───── RECORDS FOR THE TASK ─────
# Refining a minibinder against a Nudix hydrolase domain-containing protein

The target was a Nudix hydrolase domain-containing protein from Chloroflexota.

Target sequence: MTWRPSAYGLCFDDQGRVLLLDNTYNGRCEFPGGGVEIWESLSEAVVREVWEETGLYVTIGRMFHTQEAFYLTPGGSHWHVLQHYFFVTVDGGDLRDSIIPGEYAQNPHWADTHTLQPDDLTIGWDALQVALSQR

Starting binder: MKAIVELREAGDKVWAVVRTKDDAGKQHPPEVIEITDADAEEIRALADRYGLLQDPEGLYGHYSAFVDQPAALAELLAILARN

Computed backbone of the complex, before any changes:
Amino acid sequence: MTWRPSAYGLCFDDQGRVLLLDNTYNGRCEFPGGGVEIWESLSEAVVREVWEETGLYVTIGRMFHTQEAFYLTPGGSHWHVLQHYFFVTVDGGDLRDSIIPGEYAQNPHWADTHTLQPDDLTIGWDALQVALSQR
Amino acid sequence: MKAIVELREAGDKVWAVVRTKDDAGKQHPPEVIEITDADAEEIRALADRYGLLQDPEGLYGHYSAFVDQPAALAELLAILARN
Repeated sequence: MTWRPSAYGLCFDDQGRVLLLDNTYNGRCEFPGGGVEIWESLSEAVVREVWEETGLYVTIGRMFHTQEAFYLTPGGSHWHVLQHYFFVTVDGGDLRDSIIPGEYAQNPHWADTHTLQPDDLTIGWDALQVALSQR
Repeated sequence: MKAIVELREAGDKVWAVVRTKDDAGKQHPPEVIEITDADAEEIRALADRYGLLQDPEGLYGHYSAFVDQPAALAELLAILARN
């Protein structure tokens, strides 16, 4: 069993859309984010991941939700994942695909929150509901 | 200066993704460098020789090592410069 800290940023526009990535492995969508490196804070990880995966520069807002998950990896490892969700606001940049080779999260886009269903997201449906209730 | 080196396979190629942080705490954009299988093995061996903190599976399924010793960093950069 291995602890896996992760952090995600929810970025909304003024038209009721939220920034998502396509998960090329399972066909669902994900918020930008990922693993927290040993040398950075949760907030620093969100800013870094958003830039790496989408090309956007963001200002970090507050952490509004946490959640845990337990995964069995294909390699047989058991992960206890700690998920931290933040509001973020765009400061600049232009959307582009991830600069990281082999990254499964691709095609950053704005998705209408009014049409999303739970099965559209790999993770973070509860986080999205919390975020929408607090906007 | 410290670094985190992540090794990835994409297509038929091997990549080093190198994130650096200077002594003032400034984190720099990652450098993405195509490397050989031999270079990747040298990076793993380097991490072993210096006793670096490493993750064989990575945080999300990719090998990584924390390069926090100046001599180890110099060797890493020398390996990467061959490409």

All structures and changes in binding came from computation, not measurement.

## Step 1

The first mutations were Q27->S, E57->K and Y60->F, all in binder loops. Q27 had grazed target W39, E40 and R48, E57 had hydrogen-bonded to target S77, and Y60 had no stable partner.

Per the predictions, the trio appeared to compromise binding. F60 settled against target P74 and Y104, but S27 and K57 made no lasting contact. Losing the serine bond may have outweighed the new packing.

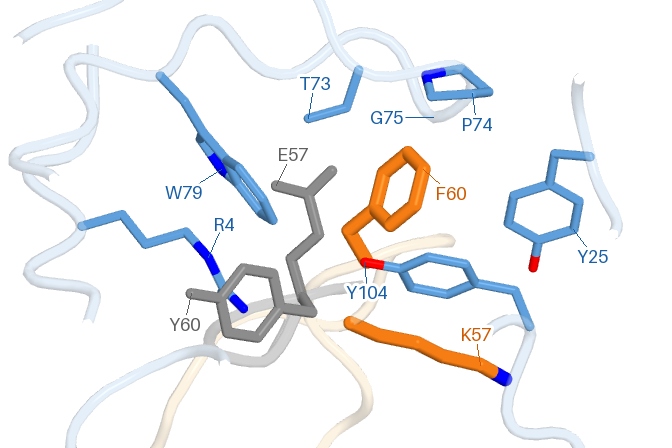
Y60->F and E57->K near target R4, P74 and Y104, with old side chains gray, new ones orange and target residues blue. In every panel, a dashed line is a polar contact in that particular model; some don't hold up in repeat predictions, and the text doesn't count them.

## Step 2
─────
* EXERCISE PROMPT: Set the material above down again word for word. Include none of its pictures.

* ANSWER TO THIS PROBLEM:
# Refining a minibinder against a Nudix hydrolase domain-containing protein

The target was a Nudix hydrolase domain-containing protein from Chloroflexota.

Target sequence: MTWRPSAYGLCFDDQGRVLLLDNTYNGRCEFPGGGVEIWESLSEAVVREVWEETGLYVTIGRMFHTQEAFYLTPGGSHWHVLQHYFFVTVDGGDLRDSIIPGEYAQNPHWADTHTLQPDDLTIGWDALQVALSQR

Starting binder: MKAIVELREAGDKVWAVVRTKDDAGKQHPPEVIEITDADAEEIRALADRYGLLQDPEGLYGHYSAFVDQPAALAELLAILARN

Computed backbone of the complex, before any changes:
Amino acid sequence: MTWRPSAYGLCFDDQGRVLLLDNTYNGRCEFPGGGVEIWESLSEAVVREVWEETGLYVTIGRMFHTQEAFYLTPGGSHWHVLQHYFFVTVDGGDLRDSIIPGEYAQNPHWADTHTLQPDDLTIGWDALQVALSQR
Amino acid sequence: MKAIVELREAGDKVWAVVRTKDDAGKQHPPEVIEITDADAEEIRALADRYGLLQDPEGLYGHYSAFVDQPAALAELLAILARN
Repeated sequence: MTWRPSAYGLCFDDQGRVLLLDNTYNGRCEFPGGGVEIWESLSEAVVREVWEETGLYVTIGRMFHTQEAFYLTPGGSHWHVLQHYFFVTVDGGDLRDSIIPGEYAQNPHWADTHTLQPDDLTIGWDALQVALSQR
Repeated sequence: MKAIVELREAGDKVWAVVRTKDDAGKQHPPEVIEITDADAEEIRALADRYGLLQDPEGLYGHYSAFVDQPAALAELLAILARN
């Protein structure tokens, strides 16, 4: 069993859309984010991941939700994942695909929150509901 | 200066993704460098020789090592410069 800290940023526009990535492995969508490196804070990880995966520069807002998950990896490892969700606001940049080779999260886009269903997201449906209730 | 080196396979190629942080705490954009299988093995061996903190599976399924010793960093950069 291995602890896996992760952090995600929810970025909304003024038209009721939220920034998502396509998960090329399972066909669902994900918020930008990922693993927290040993040398950075949760907030620093969100800013870094958003830039790496989408090309956007963001200002970090507050952490509004946490959640845990337990995964069995294909390699047989058991992960206890700690998920931290933040509001973020765009400061600049232009959307582009991830600069990281082999990254499964691709095609950053704005998705209408009014049409999303739970099965559209790999993770973070509860986080999205919390975020929408607090906007 | 410290670094985190992540090794990835994409297509038929091997990549080093190198994130650096200077002594003032400034984190720099990652450098993405195509490397050989031999270079990747040298990076793993380097991490072993210096006793670096490493993750064989990575945080999300990719090998990584924390390069926090100046001599180890110099060797890493020398390996990467061959490409």

All structures and changes in binding came from computation, not measurement.

## Step 1

The first mutations were Q27->S, E57->K and Y60->F, all in binder loops. Q27 had grazed target W39, E40 and R48, E57 had hydrogen-bonded to target S77, and Y60 had no stable partner.

Per the predictions, the trio appeared to compromise binding. F60 settled against target P74 and Y104, but S27 and K57 made no lasting contact. Losing the serine bond may have outweighed the new packing.

Y60->F and E57->K near target R4, P74 and Y104, with old side chains gray, new ones orange and target residues blue. In every panel, a dashed line is a polar contact in that particular model; some don't hold up in repeat predictions, and the text doesn't count them.

## Step 2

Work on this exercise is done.